The Court will not consider parol evidence in this case and is therefore left with the letter of credit containing a sentence fragment. The memoranda of the parties disclose no case in which a court has dealt with the problem of missing non-essential language in a letter of credit, and no such case has been disclosed in the Court’s own research. The reported cases dealing with letters of credit do, however, enunciate a few general principles which lead to the resolution of the issue at bar.
In discussing the role of letter of credit in commerce, the Court in Marino Industries Corp. v.
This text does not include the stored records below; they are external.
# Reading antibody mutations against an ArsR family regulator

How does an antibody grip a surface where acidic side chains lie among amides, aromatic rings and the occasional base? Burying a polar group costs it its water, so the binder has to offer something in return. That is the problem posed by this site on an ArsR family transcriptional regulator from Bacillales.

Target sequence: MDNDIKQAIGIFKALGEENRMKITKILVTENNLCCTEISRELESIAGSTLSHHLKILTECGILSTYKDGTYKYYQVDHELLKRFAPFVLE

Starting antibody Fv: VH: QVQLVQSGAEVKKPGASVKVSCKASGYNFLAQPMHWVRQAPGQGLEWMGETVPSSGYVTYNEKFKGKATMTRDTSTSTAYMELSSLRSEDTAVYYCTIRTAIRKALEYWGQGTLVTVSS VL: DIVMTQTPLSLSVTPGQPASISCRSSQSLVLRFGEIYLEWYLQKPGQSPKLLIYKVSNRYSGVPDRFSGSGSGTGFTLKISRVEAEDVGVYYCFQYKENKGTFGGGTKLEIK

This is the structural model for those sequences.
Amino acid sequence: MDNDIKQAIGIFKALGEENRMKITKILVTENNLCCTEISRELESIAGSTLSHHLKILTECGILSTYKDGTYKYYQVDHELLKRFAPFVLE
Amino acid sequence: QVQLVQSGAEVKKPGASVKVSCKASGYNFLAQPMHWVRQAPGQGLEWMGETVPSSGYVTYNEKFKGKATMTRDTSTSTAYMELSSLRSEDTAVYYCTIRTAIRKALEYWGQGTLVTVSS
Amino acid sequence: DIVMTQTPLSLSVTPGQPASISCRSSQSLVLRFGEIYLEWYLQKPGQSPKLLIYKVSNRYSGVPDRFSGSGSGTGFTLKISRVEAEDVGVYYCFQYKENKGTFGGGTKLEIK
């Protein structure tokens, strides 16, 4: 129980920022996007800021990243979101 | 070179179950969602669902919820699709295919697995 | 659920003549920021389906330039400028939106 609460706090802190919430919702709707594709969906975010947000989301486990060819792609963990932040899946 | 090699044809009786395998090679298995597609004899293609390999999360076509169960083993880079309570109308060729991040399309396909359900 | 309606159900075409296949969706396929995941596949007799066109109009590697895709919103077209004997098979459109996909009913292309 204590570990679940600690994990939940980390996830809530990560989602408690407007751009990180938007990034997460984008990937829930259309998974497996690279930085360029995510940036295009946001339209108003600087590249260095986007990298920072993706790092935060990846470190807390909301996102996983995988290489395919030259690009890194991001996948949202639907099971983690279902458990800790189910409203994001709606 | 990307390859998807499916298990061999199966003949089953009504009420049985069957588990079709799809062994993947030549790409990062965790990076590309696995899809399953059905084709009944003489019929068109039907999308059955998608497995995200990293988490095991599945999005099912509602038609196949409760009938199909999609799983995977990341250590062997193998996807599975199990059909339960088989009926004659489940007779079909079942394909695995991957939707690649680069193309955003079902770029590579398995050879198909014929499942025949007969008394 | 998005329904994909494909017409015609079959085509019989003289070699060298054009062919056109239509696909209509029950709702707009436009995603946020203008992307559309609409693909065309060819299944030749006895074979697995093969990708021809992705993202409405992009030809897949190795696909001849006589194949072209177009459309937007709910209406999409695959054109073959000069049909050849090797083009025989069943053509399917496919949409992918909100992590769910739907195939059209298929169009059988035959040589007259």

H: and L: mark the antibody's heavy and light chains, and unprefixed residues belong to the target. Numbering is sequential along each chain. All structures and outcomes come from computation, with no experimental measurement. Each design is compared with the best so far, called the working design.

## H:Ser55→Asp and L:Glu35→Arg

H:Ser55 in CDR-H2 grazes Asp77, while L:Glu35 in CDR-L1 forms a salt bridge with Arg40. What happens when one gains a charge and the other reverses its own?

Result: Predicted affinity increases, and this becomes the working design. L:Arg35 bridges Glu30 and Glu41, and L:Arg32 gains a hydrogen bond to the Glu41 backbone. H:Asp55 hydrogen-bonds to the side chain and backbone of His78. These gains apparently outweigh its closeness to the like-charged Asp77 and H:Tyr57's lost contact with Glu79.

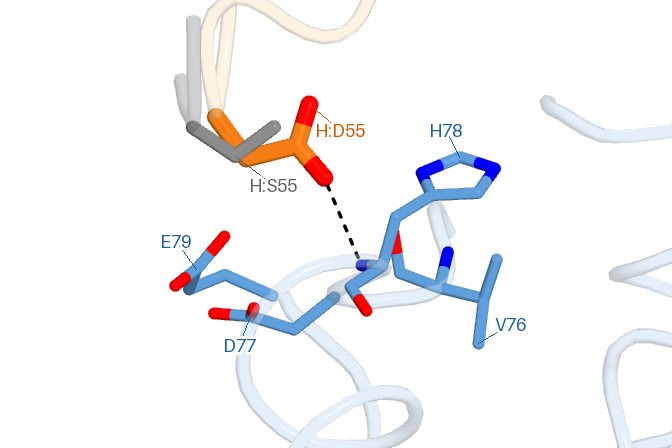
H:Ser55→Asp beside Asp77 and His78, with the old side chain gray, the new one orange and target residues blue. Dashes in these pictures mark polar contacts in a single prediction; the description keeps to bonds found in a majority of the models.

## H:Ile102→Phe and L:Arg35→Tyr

Chase Manhattan Bank, N.A., 686 F.2d 112 (2d Cir. 1982), noted that the utility of letters of credit in financing lies in their complete separation from the underlying commercial transaction. As an incident to this separation the bank (issuer) determines its rights and obligations solely from the terms on the face of the letter of credit and from the documentation presented for payment. Id. As noted above, this is the reason for the rule of strict compliance. "The corollary to the rule of strict compliance is that the requirements in letters of credit must be explicit. . . and that all ambiguities must be construed against the bank [issuer]." Id. at 115. Likewise, "[s]ince the issuer. . . has the opportunity to draft any desired protections into the credit, the Court will not infer added protections not clearly conveyed to the beneficiary." Atari, Inc. v. Harris Trust and Savings Bank, 599 F. Supp. 592 (N.D. Ill. 1984). See, also Consolidated Sales Company v. Bank of *184Hampton Roads, 193 Va. 307 (1952) (mere reference in letter to issuance of trust receipts to customer does not make their issuance a condition precedent to payment).
Thus, in order for language in a letter of credit to be a condition precedent to payment it must be sufficiently explicit that the beneficiary could reasonably be expected to comprehend it. It would have been impossible for UVB to have complied with a sentence fragment. In essence, TBOA urges this Court to read a condition into the credit which is not literally there and thereby permit TBOA to profit from its own sloppy drafting and proofreading. This the Court will not do. The sentence fragment must therefore be disregarded as mere surplusage.
The Court concludes that UVB*s demand on December 6, 1984, was in strict compliance with all of the terms of the letter of credit. Accordingly, UVB*s motion for summary judgment as to count I of the amended motion for judgment should be granted and TBOA’s cross-motion for summary judgment should be denied.